Ramené à une échelle humaine ancienne, il est bon de signaler que ce travail a été entamé avec Giulio Romero Passerin d'Entrèves; qu'il est continué avec lui pour l'image qu'il dessine d'un moment d'une triple aventure — du livre, des bibliothèques et de l'écriture, et d'une histoire — celle des pratiques nobiliaires afférentes.


1 "Inventaire des biens meubles du château d'Issogne". Société académique de St Anselme, bulletin 39. Aoste, Imprimerie ITLA, 1962. p. 92-142.
2 "Justin Boson, Le château d'Issogne.

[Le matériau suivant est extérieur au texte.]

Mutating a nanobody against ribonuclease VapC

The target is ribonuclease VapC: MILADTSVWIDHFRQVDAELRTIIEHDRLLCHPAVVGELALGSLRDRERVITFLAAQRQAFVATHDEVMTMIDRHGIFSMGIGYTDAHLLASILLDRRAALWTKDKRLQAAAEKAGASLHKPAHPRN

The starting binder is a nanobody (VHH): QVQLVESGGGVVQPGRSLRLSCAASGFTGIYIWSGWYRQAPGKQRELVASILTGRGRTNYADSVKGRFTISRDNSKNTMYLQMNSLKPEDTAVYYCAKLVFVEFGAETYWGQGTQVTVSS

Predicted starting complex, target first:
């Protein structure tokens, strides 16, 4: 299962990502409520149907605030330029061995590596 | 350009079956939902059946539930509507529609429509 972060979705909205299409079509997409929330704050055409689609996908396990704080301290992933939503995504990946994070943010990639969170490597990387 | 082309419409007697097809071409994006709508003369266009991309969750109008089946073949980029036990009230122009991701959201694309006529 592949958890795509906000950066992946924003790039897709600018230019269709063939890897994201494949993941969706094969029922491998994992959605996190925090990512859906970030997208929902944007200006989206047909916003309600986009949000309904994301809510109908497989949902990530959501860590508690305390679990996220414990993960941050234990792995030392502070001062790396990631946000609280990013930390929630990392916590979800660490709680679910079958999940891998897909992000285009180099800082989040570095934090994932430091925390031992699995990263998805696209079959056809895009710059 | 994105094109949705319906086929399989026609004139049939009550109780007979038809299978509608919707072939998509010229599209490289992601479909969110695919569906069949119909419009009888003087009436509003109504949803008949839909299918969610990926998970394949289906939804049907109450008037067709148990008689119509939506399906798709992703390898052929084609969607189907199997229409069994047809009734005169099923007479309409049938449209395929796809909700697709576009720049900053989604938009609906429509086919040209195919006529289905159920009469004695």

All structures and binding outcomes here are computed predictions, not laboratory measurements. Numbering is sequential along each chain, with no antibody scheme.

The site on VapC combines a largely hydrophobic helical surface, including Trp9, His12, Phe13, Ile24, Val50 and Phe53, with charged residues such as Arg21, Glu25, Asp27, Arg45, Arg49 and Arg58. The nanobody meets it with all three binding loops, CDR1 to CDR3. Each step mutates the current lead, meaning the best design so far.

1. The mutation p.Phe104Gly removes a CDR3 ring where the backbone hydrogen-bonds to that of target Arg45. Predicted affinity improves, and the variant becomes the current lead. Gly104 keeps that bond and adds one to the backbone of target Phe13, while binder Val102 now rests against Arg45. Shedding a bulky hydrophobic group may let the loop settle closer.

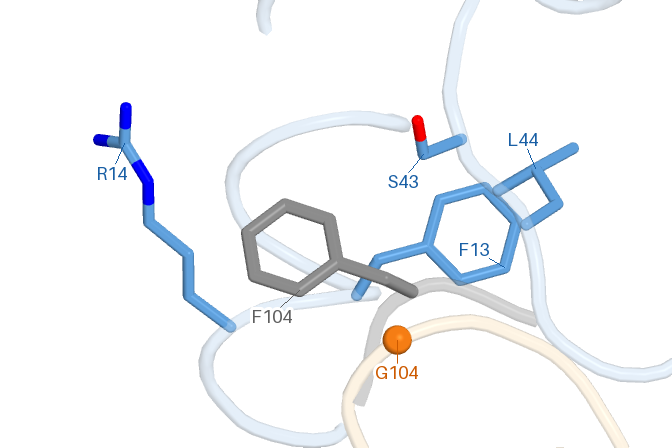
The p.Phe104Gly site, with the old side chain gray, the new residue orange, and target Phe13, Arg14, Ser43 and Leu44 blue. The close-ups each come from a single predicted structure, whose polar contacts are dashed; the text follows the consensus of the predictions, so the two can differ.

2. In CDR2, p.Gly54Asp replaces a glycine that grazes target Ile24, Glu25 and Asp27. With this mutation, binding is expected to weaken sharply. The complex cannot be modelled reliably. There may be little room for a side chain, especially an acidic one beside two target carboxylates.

I.G.D.A. 1951. p. 41. Francesco Malaguzzi ne fait que citer Boson dans Legatura di pregio del secondo Cinquecento dalla raccolta di Gian Federico Madruzzo. Trente, Societa di Studi Trentini di Scienze storiche, 1993. p. 30
3 " Relatione dello stato presente del Piemonte. In Torino : per Gio. Zauatta, & Gio. Domenico Gaiardo, 1635.
4 " Non lungi da Nus col beneficio d'un ponte dalla destra ripa della Dora alla sinistra facendosi passaggio, si peruiene à Fenis, & all'altre Terre del Contado di Chialant, le quali oltre Chialant istesso, & altre già nominate sono Issogna, c'hà un bellissìmo Castello, nel quale si conserva un' assai copiosa Biblioteca, con molta spesa da quei Conti raccolta..." (p. 52)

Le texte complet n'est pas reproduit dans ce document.